● TASK TO CARRY OUT
Only the lines of the data holding the string "predictions" need to be returned.

● Recorded data
◆ ◆ ◆

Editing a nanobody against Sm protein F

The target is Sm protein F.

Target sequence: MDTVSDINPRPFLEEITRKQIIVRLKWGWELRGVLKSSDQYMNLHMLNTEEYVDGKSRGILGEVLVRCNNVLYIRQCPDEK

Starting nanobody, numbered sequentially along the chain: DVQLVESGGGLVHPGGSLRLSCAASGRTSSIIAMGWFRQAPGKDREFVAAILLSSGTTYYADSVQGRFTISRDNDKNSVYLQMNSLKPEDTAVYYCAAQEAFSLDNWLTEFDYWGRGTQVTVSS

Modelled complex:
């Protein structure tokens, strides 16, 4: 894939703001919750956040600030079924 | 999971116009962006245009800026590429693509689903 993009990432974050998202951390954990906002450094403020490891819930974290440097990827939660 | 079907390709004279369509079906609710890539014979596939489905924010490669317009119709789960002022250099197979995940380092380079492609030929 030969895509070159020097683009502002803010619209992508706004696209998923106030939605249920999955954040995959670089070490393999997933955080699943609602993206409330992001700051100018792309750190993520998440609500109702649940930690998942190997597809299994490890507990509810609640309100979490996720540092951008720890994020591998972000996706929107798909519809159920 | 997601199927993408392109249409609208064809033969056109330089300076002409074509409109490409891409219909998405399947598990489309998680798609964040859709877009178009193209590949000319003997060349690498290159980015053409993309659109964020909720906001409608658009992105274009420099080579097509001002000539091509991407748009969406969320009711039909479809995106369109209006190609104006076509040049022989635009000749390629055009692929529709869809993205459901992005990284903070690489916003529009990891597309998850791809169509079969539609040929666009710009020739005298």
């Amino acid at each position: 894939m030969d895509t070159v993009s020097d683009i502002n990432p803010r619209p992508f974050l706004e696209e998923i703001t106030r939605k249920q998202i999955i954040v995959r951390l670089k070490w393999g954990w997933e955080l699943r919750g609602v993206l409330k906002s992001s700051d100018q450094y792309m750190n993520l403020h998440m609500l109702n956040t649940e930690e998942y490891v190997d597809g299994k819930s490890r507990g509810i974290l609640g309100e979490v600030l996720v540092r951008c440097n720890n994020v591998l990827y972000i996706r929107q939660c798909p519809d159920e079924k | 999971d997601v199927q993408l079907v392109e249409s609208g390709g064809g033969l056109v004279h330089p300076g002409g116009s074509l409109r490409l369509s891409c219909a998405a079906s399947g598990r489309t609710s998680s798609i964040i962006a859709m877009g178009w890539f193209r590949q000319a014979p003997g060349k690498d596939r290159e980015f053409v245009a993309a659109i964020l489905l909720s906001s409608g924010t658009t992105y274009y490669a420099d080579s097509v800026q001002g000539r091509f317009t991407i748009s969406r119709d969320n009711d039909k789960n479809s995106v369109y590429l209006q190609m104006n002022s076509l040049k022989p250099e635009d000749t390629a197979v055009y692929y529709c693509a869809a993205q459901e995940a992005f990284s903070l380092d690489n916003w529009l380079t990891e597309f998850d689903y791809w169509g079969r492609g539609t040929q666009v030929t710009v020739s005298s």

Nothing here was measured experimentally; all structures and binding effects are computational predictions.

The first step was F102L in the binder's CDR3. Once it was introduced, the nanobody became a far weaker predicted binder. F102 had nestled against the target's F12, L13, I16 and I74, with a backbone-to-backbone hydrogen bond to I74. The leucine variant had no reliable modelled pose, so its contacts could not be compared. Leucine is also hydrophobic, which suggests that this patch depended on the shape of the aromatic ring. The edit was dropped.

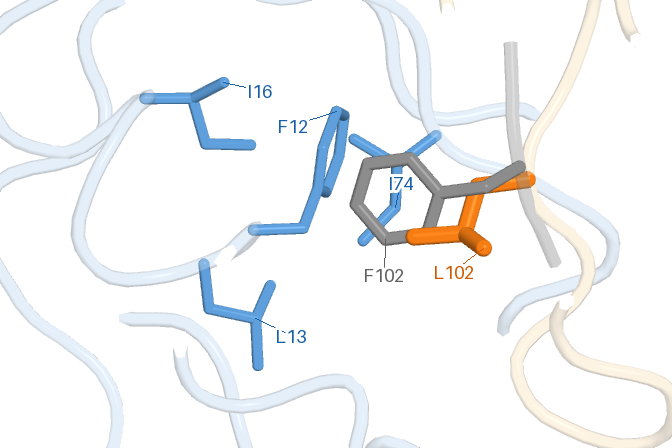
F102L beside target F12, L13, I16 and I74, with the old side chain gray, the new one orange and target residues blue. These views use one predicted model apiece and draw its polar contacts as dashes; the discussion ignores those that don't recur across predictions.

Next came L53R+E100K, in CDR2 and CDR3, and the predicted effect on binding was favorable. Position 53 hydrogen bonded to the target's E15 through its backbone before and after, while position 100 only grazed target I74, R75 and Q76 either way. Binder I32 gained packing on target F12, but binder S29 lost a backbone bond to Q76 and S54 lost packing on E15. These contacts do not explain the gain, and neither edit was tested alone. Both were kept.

◆ ◆ ◆

● RESULT OF THIS TASK
Nothing here was measured experimentally; all structures and binding effects are computational predictions.
F102L beside target F12, L13, I16 and I74, with the old side chain gray, the new one orange and target residues blue. These views use one predicted model apiece and draw its polar contacts as dashes; the discussion ignores those that don't recur across predictions.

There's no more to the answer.